▶ **Task directions**
Retype each record below word for word, pictures excluded.

── Records shown ──

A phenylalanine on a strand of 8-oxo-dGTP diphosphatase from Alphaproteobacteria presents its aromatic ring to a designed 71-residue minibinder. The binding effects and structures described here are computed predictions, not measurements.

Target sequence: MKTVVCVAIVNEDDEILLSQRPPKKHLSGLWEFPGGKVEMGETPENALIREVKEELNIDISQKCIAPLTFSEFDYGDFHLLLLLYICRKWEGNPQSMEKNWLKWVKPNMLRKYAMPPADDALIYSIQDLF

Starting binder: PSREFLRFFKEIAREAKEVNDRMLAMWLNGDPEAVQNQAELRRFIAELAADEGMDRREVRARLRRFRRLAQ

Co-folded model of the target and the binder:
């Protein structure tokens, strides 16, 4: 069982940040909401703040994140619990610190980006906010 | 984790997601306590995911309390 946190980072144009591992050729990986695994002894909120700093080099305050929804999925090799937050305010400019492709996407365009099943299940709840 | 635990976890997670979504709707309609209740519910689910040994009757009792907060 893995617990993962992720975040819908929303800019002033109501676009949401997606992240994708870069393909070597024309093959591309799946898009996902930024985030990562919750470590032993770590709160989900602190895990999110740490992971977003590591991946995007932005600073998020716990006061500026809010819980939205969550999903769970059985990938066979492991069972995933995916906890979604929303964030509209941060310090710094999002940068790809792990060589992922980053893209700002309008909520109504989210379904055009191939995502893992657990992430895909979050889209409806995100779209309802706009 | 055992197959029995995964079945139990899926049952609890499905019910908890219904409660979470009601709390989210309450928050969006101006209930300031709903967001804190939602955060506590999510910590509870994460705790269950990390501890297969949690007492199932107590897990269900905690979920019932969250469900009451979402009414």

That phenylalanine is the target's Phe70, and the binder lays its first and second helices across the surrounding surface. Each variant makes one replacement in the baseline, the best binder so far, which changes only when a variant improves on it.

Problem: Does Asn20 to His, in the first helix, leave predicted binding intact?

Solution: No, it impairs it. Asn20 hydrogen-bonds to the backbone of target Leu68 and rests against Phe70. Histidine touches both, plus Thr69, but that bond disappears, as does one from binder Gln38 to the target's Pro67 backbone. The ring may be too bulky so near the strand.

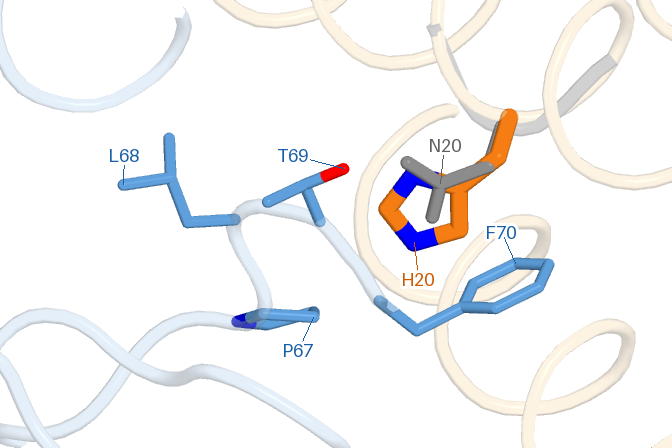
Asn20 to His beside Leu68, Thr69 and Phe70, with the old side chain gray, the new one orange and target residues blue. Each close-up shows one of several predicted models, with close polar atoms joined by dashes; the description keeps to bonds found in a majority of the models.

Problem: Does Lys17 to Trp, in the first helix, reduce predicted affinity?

───

▶ **Exercise response**
A phenylalanine on a strand of 8-oxo-dGTP diphosphatase from Alphaproteobacteria presents its aromatic ring to a designed 71-residue minibinder. The binding effects and structures described here are computed predictions, not measurements.

Target sequence: MKTVVCVAIVNEDDEILLSQRPPKKHLSGLWEFPGGKVEMGETPENALIREVKEELNIDISQKCIAPLTFSEFDYGDFHLLLLLYICRKWEGNPQSMEKNWLKWVKPNMLRKYAMPPADDALIYSIQDLF

Starting binder: PSREFLRFFKEIAREAKEVNDRMLAMWLNGDPEAVQNQAELRRFIAELAADEGMDRREVRARLRRFRRLAQ

Co-folded model of the target and the binder:
């Protein structure tokens, strides 16, 4: 069982940040909401703040994140619990610190980006906010 | 984790997601306590995911309390 946190980072144009591992050729990986695994002894909120700093080099305050929804999925090799937050305010400019492709996407365009099943299940709840 | 635990976890997670979504709707309609209740519910689910040994009757009792907060 893995617990993962992720975040819908929303800019002033109501676009949401997606992240994708870069393909070597024309093959591309799946898009996902930024985030990562919750470590032993770590709160989900602190895990999110740490992971977003590591991946995007932005600073998020716990006061500026809010819980939205969550999903769970059985990938066979492991069972995933995916906890979604929303964030509209941060310090710094999002940068790809792990060589992922980053893209700002309008909520109504989210379904055009191939995502893992657990992430895909979050889209409806995100779209309802706009 | 055992197959029995995964079945139990899926049952609890499905019910908890219904409660979470009601709390989210309450928050969006101006209930300031709903967001804190939602955060506590999510910590509870994460705790269950990390501890297969949690007492199932107590897990269900905690979920019932969250469900009451979402009414």

That phenylalanine is the target's Phe70, and the binder lays its first and second helices across the surrounding surface. Each variant makes one replacement in the baseline, the best binder so far, which changes only when a variant improves on it.

Problem: Does Asn20 to His, in the first helix, leave predicted binding intact?

Solution: No, it impairs it. Asn20 hydrogen-bonds to the backbone of target Leu68 and rests against Phe70. Histidine touches both, plus Thr69, but that bond disappears, as does one from binder Gln38 to the target's Pro67 backbone. The ring may be too bulky so near the strand.

Asn20 to His beside Leu68, Thr69 and Phe70, with the old side chain gray, the new one orange and target residues blue. Each close-up shows one of several predicted models, with close polar atoms joined by dashes; the description keeps to bonds found in a majority of the models.

Problem: Does Lys17 to Trp, in the first helix, reduce predicted affinity?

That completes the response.